Oct 16 2008

When Parents Face A Serious Illness

Published by Laurie at 2:26 pm under Uncategorized

It seems when you are a kid you view your parent’s health in only one dimension…invincible. I remember feeling that way when I was younger. My father was always a hard working blue collar provider. He worked six days a week and never, (let me YELL this out,) ever complained. Unlike how many of us are today, we gripe about too many things. Life is not fair. It is not always easy. I think people have forgotten that concept.

When my parents were ill, it changed forever the way I remembered them. I know that sounds obvious, but I never thought of my parent’s health when I was very young. You just knew they were going to be around forever, live for a very, very long time. They just were there and did the same things and life was always happening around us, because of them. They were loving and thoughtful parents and you could easily talk with them anytime. They were not materialistic people and I now cherish that more than ever. What was life like back then, when people came over for coffee and just visited?

I had a life altering surgery in 2007, and my life too changed it’s course in ways I would not have expected. Great things happened like getting married and having new in-laws/great grandparents (which I so dearly miss). However, tough things happened too, like never being able to work at what I loved doing, all my life. The biggest change came when I lost my house due to my unemployment and had to move far away from my own kids. That was very hard to do. So, I adjusted and had to regroup and look ahead. I know my story is not as devastating as someone with a terminal illness or loss of limbs.

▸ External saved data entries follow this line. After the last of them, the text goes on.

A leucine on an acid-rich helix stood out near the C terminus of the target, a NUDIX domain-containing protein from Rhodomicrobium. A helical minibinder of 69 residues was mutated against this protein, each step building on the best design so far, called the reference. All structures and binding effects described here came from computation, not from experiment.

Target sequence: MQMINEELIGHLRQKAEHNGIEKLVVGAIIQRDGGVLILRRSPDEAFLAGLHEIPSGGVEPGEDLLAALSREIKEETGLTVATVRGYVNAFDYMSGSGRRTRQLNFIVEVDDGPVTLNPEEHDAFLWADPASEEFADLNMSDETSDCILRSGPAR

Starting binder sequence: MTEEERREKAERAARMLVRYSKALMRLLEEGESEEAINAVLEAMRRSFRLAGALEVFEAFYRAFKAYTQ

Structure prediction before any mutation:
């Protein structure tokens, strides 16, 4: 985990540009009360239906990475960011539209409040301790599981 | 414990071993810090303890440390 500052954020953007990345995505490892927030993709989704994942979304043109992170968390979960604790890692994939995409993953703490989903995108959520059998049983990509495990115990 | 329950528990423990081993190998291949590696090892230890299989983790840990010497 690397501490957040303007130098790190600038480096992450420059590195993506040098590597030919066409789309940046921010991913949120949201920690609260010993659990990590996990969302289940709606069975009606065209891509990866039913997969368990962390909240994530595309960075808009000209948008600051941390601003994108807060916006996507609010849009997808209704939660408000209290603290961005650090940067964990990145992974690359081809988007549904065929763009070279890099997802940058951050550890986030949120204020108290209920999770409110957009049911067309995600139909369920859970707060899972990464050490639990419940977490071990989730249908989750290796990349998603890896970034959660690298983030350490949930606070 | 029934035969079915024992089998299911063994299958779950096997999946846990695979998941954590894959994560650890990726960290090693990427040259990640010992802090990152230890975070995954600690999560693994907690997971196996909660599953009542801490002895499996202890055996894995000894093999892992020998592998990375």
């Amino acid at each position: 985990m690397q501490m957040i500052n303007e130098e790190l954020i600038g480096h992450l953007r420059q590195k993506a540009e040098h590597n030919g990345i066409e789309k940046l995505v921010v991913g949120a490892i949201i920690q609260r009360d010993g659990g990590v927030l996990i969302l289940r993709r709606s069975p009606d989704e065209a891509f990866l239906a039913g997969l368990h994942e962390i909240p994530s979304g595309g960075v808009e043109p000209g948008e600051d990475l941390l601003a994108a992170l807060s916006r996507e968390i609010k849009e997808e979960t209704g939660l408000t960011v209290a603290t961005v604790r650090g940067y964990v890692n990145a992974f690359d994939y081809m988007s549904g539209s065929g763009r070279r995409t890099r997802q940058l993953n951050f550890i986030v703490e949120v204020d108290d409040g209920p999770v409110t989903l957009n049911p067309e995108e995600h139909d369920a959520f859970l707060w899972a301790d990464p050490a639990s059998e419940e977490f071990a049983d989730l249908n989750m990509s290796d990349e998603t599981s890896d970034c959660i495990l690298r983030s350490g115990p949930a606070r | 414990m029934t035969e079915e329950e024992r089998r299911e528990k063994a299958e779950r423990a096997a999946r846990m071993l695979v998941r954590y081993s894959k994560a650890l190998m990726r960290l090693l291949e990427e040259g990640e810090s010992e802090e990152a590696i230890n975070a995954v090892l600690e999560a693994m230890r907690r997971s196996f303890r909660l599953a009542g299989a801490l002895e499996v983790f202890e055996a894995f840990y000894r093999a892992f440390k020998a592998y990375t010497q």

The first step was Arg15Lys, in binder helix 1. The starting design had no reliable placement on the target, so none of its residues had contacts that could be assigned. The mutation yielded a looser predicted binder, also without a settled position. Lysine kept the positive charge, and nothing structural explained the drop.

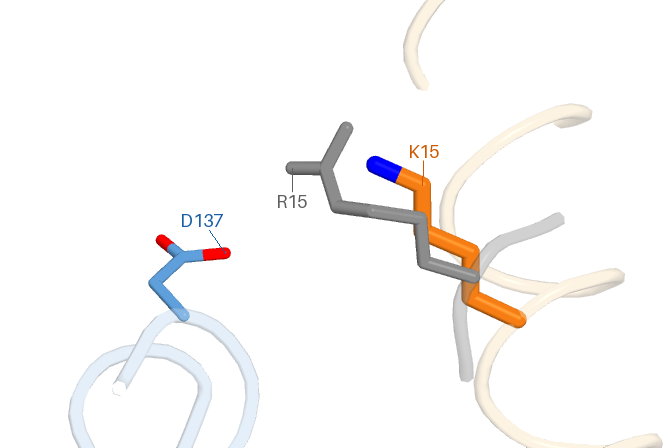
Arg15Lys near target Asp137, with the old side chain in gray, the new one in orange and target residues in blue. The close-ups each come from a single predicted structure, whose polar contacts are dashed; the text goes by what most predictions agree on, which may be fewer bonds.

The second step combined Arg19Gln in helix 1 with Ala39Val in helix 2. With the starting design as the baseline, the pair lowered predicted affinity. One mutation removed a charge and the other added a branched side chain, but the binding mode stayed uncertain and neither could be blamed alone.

I can’t use my body the way I used to, their are severe limitations. I can’t laugh out loud and sing the way I used to, but I can speak, just quietly. My own kids knew I was told I needed this surgery but none of us realized my life would be changed so permanently. I am 53 and I was not prepared for such abrupt differences in my health. Yet, this is what life seems to do to us sometimes, brings us the unexpected.

You have to be a very optimistic person and be so grateful for what you have, the love of family and friends. You have to learn to be patient and accept some truths. Illnesses changes the dynamics of a family, you get scared then you get frustrated, then even angry. Then you learn to cope. My message on this post is to love your life, change your life, do something positive, and embrace where you are or where you need to go. It all can change in an instant. Tell your loved ones you love them and appreciate them and live your life being your best person. Be kind to others and treat one another with respect. Life is short. Feel happier. Give our kids those important “Life Lessons” and be real as a parent. Someday our children will be faced with a parent’s health crisis, and we as parents don’t need them to “fix” the situation, but we need them to be able to cope with maturity and love and compassion. This is why we need to teach them Life is not always fair and easy. You do not get everything you want, nor should you. Compassion and love will get you through these tough times. so please teach that to your children.